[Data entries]
•••••
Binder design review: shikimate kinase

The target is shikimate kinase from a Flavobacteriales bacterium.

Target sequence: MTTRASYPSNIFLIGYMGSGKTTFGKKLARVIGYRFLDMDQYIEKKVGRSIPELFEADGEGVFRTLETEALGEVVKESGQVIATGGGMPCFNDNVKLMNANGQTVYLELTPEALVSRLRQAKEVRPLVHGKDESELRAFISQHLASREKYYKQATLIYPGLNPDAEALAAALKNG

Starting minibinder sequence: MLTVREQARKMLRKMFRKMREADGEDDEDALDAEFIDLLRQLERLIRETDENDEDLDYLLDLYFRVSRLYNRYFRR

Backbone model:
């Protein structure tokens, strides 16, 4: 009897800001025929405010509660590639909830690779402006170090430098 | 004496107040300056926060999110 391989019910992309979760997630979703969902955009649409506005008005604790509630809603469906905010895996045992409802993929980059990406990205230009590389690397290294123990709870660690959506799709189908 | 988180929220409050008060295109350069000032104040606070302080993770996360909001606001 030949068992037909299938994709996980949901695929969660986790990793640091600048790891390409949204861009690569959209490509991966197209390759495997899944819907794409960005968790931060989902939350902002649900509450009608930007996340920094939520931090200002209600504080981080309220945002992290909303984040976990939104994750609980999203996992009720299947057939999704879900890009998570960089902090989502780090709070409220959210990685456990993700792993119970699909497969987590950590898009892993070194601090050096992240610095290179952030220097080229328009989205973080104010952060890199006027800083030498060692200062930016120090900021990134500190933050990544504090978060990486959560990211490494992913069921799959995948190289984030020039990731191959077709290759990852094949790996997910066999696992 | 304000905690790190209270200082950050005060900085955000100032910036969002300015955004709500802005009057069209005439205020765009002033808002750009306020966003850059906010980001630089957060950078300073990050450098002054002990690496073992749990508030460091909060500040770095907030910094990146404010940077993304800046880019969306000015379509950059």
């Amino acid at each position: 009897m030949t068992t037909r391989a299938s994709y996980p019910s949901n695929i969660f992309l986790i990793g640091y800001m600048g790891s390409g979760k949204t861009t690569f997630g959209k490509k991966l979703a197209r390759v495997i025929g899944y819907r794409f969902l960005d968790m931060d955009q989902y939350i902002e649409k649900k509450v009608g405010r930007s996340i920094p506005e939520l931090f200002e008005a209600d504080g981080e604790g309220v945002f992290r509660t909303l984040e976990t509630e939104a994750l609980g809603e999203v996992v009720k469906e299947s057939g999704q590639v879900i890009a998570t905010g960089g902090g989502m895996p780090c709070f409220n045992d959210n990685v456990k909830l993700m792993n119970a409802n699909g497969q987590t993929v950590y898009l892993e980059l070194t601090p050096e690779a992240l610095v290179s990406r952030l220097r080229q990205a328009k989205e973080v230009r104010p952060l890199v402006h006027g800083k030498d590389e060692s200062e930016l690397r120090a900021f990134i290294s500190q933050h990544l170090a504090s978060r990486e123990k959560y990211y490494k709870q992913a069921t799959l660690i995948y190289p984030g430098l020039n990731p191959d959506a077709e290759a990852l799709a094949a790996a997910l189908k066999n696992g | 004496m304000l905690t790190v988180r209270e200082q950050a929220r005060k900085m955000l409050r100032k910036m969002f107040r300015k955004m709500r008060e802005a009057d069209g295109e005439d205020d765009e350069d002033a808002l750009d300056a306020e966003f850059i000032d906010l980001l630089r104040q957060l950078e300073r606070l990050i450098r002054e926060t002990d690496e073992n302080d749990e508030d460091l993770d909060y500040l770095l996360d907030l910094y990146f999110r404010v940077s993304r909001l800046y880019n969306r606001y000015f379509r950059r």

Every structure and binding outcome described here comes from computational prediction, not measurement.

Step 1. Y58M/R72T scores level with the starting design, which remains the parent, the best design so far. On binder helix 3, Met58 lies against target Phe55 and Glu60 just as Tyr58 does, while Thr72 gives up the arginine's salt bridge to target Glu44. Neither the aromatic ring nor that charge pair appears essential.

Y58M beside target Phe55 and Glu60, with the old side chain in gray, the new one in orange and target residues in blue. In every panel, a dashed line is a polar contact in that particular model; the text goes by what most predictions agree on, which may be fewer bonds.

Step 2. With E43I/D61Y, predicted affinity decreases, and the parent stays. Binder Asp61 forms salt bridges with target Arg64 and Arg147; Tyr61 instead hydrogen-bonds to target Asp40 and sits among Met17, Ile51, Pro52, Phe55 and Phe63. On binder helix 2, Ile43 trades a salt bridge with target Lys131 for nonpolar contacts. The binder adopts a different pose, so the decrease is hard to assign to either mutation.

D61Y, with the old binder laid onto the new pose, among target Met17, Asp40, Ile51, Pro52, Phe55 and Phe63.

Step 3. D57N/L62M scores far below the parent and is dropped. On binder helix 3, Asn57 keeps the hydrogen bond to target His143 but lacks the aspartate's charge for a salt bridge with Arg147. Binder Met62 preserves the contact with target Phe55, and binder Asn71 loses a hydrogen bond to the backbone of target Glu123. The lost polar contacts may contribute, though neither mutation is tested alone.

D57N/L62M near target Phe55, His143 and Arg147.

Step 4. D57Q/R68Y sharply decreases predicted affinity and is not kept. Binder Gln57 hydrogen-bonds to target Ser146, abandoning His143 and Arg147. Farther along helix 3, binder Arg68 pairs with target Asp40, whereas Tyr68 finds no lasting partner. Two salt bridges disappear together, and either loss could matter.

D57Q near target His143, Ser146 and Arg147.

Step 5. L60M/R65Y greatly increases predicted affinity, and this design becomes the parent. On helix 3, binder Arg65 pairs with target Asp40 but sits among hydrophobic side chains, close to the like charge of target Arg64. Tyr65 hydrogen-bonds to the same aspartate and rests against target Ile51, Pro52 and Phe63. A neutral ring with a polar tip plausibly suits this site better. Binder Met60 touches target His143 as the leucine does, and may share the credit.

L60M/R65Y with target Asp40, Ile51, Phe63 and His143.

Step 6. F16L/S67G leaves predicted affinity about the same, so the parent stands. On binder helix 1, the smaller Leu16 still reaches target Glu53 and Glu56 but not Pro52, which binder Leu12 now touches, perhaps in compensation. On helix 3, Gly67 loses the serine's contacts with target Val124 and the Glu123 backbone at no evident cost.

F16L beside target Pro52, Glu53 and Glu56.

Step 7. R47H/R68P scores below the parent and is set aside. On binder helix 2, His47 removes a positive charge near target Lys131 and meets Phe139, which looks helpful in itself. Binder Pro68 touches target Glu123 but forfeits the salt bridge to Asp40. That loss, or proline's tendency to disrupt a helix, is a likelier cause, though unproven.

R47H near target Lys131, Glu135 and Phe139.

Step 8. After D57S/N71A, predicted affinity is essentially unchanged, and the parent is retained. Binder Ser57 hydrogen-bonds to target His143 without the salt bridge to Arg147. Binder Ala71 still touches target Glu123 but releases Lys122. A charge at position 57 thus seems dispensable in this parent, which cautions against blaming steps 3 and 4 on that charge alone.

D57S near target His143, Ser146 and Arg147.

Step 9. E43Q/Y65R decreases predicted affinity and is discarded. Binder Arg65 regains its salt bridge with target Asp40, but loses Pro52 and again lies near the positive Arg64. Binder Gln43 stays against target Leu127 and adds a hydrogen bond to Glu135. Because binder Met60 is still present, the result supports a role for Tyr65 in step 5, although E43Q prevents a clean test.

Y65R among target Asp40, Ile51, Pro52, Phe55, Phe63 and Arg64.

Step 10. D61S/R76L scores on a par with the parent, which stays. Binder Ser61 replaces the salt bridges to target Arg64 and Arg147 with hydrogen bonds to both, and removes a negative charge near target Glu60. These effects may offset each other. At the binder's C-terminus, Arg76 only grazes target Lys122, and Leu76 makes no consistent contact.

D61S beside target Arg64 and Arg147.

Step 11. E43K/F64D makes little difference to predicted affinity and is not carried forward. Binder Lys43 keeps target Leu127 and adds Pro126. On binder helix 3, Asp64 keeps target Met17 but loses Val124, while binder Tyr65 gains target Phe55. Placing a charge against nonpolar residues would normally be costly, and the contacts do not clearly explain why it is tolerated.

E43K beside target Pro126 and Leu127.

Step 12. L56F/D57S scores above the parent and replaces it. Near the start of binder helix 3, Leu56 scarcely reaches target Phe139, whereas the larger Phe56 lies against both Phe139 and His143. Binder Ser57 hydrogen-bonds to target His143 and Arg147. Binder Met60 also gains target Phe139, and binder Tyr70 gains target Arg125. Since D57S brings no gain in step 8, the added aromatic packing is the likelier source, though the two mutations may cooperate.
•••••
Beginning with the line above that contains "Step 7. R47H/R68P", copy each line exactly up to and including the line that contains "R47H near target Lys131, Glu135 and Phe139.", and go no further.

→ Answer to the exercise
Step 7. R47H/R68P scores below the parent and is set aside. On binder helix 2, His47 removes a positive charge near target Lys131 and meets Phe139, which looks helpful in itself. Binder Pro68 touches target Glu123 but forfeits the salt bridge to Asp40. That loss, or proline's tendency to disrupt a helix, is a likelier cause, though unproven.

R47H near target Lys131, Glu135 and Phe139.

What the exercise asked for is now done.